Marks	MOCK	24hpi	48hpi	Marks	MOCK	24hpi	48hpi
H1.4K25me1S26ph	0.61%	0.00%	3.55%	H3T11ph	0.19%	0.00%	0.00%
H1.2S35ph	9.20%	16.98%	49.46%	H3K9me1S10phK14ac	0.47%	0.00%	0.00%
H1.5T38ph	0.00%	0.09%	4.62%	H3K9me2S10phK14ac	14.68%	15.95%	6.53%
H2B1AS79ph	98.23%	12.08%	99.65%	H3K9me3S10phK14ac	24.62%	33.16%	0.00%
H3S10ph	0.68%	0.10%	0.00%	H3K27me2S28ph	0.00%	0.03%	0.41%
H3K9me1S10ph	0.00%	0.00%	0.23%	H3K27me3S28ph	0.05%	0.17%	0.91%
H3K9me2S10ph	6.600	3.46%	1.01%	H3.3S28ph	1.99%	0.27%	0.44%
H3K9me3S10ph	27.55%	24.56%	0.45%	H3.3K27me1S28ph	0.03%	0.08%	0.03%

9. Discussion

Our results show a number of changes in histone modifications over the course of adenovirus infection. We also find that some histone modifications that do not change significantly during infection, such as most acetylation marks on histone H4 (Figure 4A). We find combinations of modifications that are decreased at 24hpi and then increased at 48hpi, such as H3K9me2 and 3 (Figure 4, Table 1). Hypermethylated H3K9 is known to characterize condensed heterochromatin, and thus gene inactivation [52]. Conversely, we also find combinations of marks that are increased at 24hpi and then decreased at 48hpi, such as H3.3K36me2 and H3.3K27meK36me2 (Figure 4, Table 1). K36me2 is a histone mark that occupies gene bodies of active genes. The final decrease of this PTM would be in agreement with the increase of H3K9me3, as these two marks are known to have opposite functions. Overall, these fluctuations likely reflect dynamic changes to the chromatin state affected by many viral proteins such as E1A, discussed below, or other viral proteins that localize to cellular chromatin.

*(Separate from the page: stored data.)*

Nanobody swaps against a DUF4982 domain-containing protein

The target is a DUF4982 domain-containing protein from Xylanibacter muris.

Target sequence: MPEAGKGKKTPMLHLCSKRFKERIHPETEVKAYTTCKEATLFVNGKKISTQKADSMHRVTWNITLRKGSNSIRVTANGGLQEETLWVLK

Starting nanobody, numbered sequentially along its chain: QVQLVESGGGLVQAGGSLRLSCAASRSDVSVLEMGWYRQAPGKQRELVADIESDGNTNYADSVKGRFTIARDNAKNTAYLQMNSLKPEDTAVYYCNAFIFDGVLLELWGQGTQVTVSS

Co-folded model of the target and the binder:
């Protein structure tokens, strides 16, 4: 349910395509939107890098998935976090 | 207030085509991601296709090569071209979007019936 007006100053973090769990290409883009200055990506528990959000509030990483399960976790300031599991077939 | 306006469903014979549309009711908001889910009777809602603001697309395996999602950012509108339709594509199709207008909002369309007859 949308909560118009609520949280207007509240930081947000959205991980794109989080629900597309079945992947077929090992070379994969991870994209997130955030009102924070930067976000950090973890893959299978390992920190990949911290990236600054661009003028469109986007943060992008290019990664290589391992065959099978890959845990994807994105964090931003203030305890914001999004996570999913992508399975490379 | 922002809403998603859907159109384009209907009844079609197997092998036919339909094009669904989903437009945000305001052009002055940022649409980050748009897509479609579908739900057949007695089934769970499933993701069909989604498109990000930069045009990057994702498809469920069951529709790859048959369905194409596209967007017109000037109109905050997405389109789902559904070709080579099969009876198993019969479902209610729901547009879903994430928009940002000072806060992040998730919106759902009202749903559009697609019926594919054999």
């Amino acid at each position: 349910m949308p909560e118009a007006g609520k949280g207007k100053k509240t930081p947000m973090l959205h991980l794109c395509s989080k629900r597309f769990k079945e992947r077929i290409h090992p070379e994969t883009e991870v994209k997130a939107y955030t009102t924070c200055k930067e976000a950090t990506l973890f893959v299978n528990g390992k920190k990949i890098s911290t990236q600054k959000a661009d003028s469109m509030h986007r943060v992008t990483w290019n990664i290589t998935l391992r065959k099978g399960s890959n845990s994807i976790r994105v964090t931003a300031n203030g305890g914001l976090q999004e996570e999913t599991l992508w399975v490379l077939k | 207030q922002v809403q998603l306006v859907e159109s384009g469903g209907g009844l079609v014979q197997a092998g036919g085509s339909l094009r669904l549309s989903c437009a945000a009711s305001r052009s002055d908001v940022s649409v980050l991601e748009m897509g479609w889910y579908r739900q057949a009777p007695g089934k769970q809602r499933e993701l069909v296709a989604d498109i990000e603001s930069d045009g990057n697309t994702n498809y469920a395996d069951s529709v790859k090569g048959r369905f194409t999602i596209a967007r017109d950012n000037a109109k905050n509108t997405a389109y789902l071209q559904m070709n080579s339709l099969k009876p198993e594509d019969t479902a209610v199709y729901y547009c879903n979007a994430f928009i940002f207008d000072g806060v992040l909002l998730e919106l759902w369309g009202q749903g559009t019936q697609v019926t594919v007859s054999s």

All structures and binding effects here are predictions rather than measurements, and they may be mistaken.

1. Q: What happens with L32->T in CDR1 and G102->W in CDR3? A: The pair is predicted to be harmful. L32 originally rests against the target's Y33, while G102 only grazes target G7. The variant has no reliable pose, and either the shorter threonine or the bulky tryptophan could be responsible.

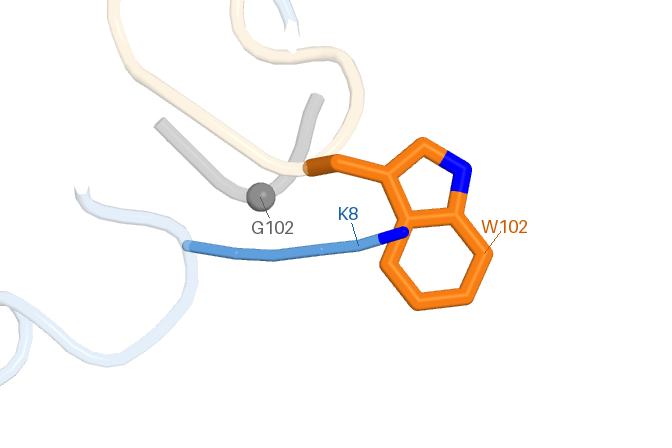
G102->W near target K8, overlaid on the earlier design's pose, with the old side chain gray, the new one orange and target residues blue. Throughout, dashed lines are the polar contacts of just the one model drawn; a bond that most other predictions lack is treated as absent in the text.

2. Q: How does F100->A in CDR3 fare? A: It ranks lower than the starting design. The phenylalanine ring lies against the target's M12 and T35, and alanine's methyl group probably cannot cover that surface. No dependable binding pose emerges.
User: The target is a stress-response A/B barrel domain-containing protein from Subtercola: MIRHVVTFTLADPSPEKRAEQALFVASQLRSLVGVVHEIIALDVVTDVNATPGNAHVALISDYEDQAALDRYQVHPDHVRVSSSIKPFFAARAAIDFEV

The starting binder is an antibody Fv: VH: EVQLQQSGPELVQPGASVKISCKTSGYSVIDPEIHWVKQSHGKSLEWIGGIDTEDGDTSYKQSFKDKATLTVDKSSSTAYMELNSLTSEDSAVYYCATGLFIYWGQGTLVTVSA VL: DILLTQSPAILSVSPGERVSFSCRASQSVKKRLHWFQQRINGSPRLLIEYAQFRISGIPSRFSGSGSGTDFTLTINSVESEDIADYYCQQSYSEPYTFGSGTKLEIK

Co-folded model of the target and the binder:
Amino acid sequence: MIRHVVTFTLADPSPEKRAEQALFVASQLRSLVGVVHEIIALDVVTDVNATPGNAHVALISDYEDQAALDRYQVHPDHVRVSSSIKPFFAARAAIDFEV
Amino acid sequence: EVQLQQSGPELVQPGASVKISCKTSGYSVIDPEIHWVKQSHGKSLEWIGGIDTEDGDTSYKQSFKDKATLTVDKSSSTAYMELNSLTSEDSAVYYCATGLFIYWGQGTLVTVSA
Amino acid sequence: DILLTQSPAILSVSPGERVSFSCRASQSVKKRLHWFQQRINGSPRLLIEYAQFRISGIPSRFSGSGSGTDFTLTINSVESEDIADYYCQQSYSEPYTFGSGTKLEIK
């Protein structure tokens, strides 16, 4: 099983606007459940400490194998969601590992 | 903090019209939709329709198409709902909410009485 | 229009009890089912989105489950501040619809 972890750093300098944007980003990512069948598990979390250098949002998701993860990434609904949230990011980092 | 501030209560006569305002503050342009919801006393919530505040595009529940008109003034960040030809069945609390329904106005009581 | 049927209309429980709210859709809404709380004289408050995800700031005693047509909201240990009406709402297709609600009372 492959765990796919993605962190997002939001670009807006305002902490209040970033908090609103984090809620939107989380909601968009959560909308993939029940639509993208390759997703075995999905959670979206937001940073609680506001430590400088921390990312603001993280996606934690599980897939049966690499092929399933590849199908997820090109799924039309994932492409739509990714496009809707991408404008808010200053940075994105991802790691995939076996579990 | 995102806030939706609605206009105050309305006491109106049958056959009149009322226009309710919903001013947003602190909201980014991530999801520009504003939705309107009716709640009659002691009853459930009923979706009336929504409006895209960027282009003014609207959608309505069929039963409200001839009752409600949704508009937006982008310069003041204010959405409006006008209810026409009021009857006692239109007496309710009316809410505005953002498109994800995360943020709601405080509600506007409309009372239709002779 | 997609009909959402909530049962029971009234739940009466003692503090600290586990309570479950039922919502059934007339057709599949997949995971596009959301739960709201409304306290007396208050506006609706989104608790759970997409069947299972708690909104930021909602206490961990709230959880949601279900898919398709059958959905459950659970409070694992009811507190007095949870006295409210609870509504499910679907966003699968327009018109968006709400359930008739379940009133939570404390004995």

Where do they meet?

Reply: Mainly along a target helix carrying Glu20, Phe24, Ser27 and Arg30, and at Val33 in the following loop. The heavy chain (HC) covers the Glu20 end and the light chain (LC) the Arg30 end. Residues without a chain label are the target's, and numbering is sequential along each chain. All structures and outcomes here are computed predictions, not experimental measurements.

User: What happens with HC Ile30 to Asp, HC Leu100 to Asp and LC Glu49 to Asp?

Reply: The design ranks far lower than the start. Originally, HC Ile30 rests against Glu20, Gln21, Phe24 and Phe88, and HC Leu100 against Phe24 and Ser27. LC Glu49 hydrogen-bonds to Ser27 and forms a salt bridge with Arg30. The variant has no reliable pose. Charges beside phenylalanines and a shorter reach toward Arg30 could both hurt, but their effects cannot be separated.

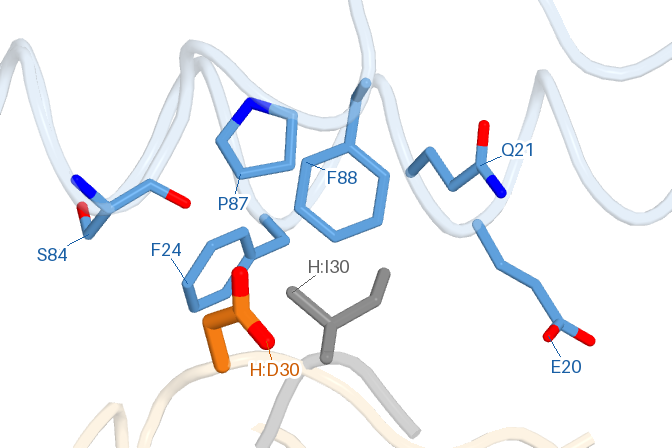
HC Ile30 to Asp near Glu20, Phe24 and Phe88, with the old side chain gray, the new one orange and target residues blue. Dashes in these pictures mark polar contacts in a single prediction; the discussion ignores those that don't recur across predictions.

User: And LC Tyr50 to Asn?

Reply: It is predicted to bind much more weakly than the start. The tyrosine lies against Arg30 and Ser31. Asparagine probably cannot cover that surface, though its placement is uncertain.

Recent studies into the function of adenoviral small E1A showed that this protein is sufficient to causes changes in histone modifications, such as a decrease in H3K18ac and an increase in all three methylation states of H3K79 [22]. In contrast, we find that wild-type adenovirus infection leads to overall increase in H3K18ac, a decrease in H3K79me2, but an increase in H3K79me1 over the two time points tested (Figure 4, Table 2). Wild-type adenovirus expresses many proteins, in addition to E1A, which may regulate multiple cellular chromatin factors resulting in these differences. Moreover, the methylation state of H3K79 may be dependent on other PTMs in the local chromatin region. Recent work from the Garcia lab found that knockdown of the H3K79 methyltransferase DOT1L did not affect adenoviral titers [11], suggesting methylation of this mark is not essential for progeny production. It will be interesting to determine the fluctuations in histone PTM patterns produced upon infection with mutant viruses lacking individual viral proteins.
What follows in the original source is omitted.